答案是否定的,要真是那样,她就不是白小猫了!
……
医院
rle办完了出院手续,回到病房,还是有些小怨念,“真不想让你回去……”
荣诚温笑着挠挠他的金发,“不用担心,毕竟是自己的身体,我不会让它再出意外的。”
rle检查了一下他肩膀上的伤势,伤口已经再慢慢结痂了,可一想到这条胳膊是要残了,他就忍不住想哭。

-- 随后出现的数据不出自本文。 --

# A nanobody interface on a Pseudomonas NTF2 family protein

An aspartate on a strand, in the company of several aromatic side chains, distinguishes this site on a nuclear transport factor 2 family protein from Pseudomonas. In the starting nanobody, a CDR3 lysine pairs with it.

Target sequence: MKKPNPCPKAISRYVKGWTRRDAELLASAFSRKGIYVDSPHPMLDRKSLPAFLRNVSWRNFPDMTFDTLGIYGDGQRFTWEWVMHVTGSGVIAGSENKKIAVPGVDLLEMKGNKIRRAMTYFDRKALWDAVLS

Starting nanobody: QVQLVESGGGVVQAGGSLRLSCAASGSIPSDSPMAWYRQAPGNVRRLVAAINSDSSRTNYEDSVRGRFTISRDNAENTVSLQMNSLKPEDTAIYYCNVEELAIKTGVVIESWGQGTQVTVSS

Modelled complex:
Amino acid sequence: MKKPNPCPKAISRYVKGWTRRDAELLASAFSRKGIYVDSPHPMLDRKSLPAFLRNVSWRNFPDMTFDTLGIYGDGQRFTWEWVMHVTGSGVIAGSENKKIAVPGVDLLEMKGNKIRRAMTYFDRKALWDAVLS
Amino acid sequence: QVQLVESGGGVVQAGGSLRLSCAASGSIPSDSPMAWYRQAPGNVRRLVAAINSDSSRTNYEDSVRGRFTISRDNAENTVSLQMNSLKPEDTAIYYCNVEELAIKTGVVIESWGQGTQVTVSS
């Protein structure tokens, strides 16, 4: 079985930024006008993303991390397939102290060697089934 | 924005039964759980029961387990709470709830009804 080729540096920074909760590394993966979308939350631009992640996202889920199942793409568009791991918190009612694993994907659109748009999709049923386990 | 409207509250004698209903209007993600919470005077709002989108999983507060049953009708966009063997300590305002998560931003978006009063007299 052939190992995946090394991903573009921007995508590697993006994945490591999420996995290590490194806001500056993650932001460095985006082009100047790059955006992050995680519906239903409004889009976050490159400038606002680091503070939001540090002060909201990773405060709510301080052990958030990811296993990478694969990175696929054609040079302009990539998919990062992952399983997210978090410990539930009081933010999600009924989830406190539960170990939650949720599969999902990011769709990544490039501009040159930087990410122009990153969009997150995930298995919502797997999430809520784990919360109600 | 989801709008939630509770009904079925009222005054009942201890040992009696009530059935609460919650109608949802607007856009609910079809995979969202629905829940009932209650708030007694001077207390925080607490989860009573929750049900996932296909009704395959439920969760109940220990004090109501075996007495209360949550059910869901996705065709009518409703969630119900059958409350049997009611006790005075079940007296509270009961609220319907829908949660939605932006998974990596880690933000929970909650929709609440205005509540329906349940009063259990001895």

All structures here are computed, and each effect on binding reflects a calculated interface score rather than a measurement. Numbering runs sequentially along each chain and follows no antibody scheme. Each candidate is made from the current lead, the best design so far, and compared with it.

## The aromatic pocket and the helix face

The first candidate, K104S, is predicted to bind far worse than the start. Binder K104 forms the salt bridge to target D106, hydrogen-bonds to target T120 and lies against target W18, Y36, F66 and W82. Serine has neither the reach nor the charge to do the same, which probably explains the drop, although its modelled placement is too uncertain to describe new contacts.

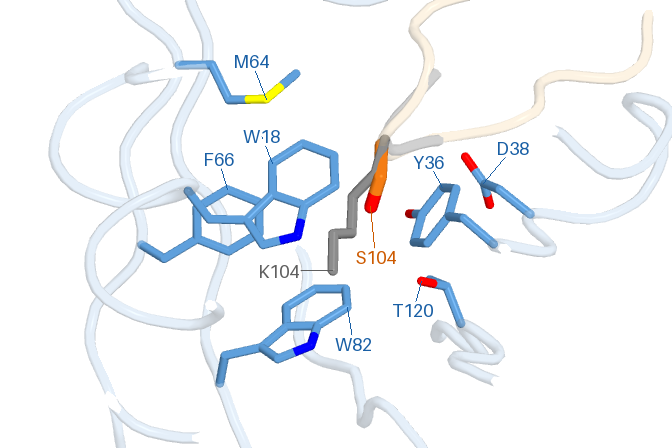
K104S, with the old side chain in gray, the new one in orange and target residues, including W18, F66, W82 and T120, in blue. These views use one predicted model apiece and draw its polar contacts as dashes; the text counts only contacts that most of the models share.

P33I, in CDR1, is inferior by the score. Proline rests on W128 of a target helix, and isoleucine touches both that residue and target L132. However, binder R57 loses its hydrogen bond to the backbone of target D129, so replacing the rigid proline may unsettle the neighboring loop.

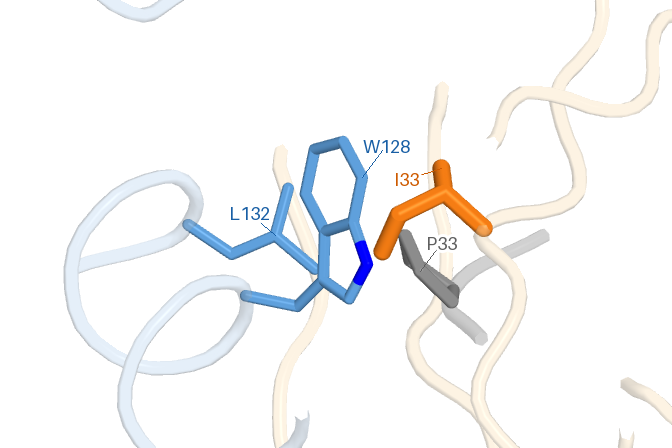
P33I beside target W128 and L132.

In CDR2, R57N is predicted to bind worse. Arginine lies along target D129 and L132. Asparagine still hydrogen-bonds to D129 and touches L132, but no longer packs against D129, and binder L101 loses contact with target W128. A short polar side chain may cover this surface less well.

“你的身体经历那次事故之后,本来就比别人弱,现在又伤了胳膊,我真是恨不得把那些伤害你的人碎尸万段!”
他狠狠捏紧拳头,蓝色的眼睛里蓄着大海一样的惊涛骇浪。
荣诚琥珀色的眼眸也荡起一抹寒芒,“怪我大意了,没想到我的计划还未正式实施,他倒是先下手为强了。这么多年未见,他还是那么的狠辣决绝,难怪现在港城修家几乎一手遮天,连邵家都不得不依附于他们,月圆则亏,修家的好日子也到头了。”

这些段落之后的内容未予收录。